The Washington Post nailed it: the S&P 493 is packed with companies that are smaller, less tech-focused, and frankly, getting squeezed. Sales are slowing, investments are being cut back, and the overall outlook is… well, let's just say it's not "magnificent." Moody’s Analytics chief economist Mark Zandi calls it a clash of "AI tailwinds" versus "deglobalization and tariff headwinds." In other words, if you're not riding the AI wave, you're probably getting crushed.
Nvidia, for example, has seen its stock price skyrocket – up 1,000% over two years and another 29% this year. Palantir, Micron, Vertiv? They're all printing money, thanks to the AI boom. Meanwhile, the Russell 2000 index, which tracks small-cap stocks, is down 4.5% over the same period. It's not just underperformance; it's a complete divergence.
Small caps are getting hammered by tariffs and high interest rates. They lack the scale to absorb higher import costs or shift supply chains. They're also more reliant on debt, making them vulnerable to rate hikes. Investors are pulling their money from these smaller players and piling into the mega-caps that are supposedly benefiting from global AI demand.
Here's where things get really interesting. Apollo's chief economist, Torsten Slok, argues that the S&P 500 is becoming less diversified. With one-third of the index concentrated in just seven companies, it's essentially morphing into an "AI index." This raises a critical question: is the S&P 500 still a reliable barometer of the U.S. economy, or is it just a reflection of AI hype? K-shaped economy can also be found in S&P 500, says Apollo, with Magnificent 7 the winners

And this is the part of the report that I find genuinely puzzling. If the S&P 500 is supposed to be a diversified index, shouldn't it reflect the broader economy, not just the fortunes of a handful of tech giants? The concentration is reaching absurd levels. The earnings expectations tell the story. Since earlier in 2025, expectations have increased for the Magnificent Seven and declined for the S&P 493. A note last week from chief economist Torsten Slok outlined how, the consensus estimates for the Magnificent 7 have increased by a little under 4% between October and April, while the remaining 493 stocks in the S&P 500 have dropped by approximately 1.5%.

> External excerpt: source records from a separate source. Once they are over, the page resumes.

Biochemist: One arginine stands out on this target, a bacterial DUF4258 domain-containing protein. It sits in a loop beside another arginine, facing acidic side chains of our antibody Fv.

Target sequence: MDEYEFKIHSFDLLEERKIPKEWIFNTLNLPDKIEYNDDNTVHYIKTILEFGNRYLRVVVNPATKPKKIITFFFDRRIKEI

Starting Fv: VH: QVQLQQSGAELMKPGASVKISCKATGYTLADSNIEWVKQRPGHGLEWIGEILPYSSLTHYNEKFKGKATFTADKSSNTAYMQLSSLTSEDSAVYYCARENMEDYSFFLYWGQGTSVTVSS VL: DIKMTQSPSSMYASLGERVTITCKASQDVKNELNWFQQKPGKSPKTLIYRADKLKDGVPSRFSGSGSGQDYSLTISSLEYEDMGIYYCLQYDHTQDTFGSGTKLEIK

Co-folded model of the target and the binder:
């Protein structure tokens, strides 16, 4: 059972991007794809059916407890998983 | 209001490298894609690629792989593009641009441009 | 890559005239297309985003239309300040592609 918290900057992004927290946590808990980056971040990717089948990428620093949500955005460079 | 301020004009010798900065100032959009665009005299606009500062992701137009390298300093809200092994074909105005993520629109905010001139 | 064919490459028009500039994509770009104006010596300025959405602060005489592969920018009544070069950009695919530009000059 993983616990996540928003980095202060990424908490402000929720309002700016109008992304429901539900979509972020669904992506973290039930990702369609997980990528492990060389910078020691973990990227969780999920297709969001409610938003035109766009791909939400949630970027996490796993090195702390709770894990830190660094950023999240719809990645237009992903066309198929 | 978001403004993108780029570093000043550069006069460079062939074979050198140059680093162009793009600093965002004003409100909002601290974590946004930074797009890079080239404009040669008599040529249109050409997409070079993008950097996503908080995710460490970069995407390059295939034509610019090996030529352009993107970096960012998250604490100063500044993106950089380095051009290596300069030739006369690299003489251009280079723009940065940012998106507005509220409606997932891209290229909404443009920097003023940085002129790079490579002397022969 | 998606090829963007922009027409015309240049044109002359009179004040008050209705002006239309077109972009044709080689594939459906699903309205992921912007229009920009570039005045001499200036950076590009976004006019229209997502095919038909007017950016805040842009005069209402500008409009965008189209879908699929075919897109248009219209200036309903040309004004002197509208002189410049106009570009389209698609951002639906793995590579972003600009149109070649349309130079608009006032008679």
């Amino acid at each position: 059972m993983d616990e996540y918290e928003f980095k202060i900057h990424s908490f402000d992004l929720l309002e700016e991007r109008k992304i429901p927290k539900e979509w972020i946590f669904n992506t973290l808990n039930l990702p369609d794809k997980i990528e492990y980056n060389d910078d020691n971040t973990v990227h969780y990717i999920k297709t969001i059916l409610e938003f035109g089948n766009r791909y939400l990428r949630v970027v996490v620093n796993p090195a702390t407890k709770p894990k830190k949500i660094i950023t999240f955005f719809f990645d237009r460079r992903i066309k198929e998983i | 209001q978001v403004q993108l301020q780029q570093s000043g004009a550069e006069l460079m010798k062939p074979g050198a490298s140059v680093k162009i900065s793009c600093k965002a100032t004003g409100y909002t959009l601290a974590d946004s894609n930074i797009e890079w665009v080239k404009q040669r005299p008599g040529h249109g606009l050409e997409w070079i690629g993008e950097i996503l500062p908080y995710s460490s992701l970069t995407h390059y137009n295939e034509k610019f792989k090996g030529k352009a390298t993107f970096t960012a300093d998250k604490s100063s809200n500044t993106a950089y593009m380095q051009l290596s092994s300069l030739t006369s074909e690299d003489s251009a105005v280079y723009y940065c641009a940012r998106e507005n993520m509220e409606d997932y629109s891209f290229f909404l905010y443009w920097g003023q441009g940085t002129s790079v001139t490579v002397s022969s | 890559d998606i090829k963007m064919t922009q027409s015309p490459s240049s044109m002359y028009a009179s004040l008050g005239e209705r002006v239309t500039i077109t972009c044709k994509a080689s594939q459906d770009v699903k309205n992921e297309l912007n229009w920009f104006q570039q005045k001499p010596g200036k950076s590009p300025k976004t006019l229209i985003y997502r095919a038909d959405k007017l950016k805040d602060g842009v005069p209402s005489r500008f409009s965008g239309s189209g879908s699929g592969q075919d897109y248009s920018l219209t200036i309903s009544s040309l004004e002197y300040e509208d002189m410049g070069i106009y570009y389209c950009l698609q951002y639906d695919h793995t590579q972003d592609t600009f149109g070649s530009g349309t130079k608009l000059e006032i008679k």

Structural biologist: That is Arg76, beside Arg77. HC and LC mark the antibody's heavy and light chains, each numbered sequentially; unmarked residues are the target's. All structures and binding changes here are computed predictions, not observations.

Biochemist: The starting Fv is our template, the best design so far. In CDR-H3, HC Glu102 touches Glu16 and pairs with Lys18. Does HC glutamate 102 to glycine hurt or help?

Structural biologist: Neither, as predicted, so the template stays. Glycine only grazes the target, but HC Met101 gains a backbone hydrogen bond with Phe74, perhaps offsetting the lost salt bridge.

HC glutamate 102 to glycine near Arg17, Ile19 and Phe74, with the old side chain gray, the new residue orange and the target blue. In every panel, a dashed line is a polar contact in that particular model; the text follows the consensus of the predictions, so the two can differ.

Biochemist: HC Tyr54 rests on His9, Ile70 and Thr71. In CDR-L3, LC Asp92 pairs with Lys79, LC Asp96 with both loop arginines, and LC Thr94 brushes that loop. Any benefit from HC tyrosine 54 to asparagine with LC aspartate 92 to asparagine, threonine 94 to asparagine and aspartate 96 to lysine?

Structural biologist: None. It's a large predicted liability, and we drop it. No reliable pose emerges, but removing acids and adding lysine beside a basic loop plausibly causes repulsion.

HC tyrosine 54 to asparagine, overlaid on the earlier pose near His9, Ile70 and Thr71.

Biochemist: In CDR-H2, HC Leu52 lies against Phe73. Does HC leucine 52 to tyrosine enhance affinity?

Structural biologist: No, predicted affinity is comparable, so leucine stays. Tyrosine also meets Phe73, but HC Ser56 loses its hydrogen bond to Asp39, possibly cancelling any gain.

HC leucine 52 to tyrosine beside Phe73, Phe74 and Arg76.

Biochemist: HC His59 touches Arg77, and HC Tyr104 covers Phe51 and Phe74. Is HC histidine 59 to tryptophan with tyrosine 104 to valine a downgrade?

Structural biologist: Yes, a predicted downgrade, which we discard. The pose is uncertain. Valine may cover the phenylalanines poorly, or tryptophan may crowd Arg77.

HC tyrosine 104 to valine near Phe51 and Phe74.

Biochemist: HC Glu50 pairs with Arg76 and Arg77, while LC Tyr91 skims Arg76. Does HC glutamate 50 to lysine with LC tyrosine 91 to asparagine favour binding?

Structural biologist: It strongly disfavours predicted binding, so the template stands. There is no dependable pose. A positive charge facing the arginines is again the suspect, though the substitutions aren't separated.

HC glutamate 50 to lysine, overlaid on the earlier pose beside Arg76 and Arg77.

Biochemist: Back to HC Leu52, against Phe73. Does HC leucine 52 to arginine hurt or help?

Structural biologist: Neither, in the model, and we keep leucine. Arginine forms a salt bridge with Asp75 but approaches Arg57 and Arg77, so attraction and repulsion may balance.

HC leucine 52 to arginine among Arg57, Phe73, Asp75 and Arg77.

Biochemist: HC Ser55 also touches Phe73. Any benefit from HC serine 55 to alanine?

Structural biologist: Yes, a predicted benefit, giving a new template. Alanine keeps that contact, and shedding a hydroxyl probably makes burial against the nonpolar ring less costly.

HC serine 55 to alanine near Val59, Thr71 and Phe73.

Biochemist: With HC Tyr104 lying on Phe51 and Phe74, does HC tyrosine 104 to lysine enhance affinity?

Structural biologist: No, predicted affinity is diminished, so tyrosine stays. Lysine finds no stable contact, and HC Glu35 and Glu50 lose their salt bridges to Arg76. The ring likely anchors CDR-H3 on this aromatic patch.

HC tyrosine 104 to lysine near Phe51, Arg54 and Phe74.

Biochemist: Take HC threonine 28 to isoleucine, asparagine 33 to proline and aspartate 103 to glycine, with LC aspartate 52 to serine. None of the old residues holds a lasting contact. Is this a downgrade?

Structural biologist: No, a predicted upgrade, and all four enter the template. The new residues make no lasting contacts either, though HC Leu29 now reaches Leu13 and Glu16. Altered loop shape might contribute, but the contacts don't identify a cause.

We're also starting to hear whispers of an AI bubble. Hedge fund manager Michael Burry (of "The Big Short" fame) is already warning that the AI industry is exaggerating its long-term profitability. The tech-heavy Nasdaq has already taken a hit, falling 7% from last month's peak. Could this be the start of something bigger?
The risk is that a big tech correction could spill over into the broader economy. The current growth is heavily reliant on the "wealth effect" – increased spending by high-income earners who are benefiting from soaring stock prices. If those big tech shares tank, consumer spending could dry up fast, triggering an economic slowdown. "Consumers and corporations alike are in a very vulnerable position if the AI narrative wobbles," Slok says.
The U.S. stock market might look healthy on the surface, but underneath, a dangerous polarization is taking place. The AI beneficiaries are thriving, while the rest are struggling to stay afloat. The S&P 500 is being distorted, and the "wealth effect" is creating a fragile foundation for the economy. The question isn't whether the AI boom will continue, but what happens to the rest of us when it inevitably cools down.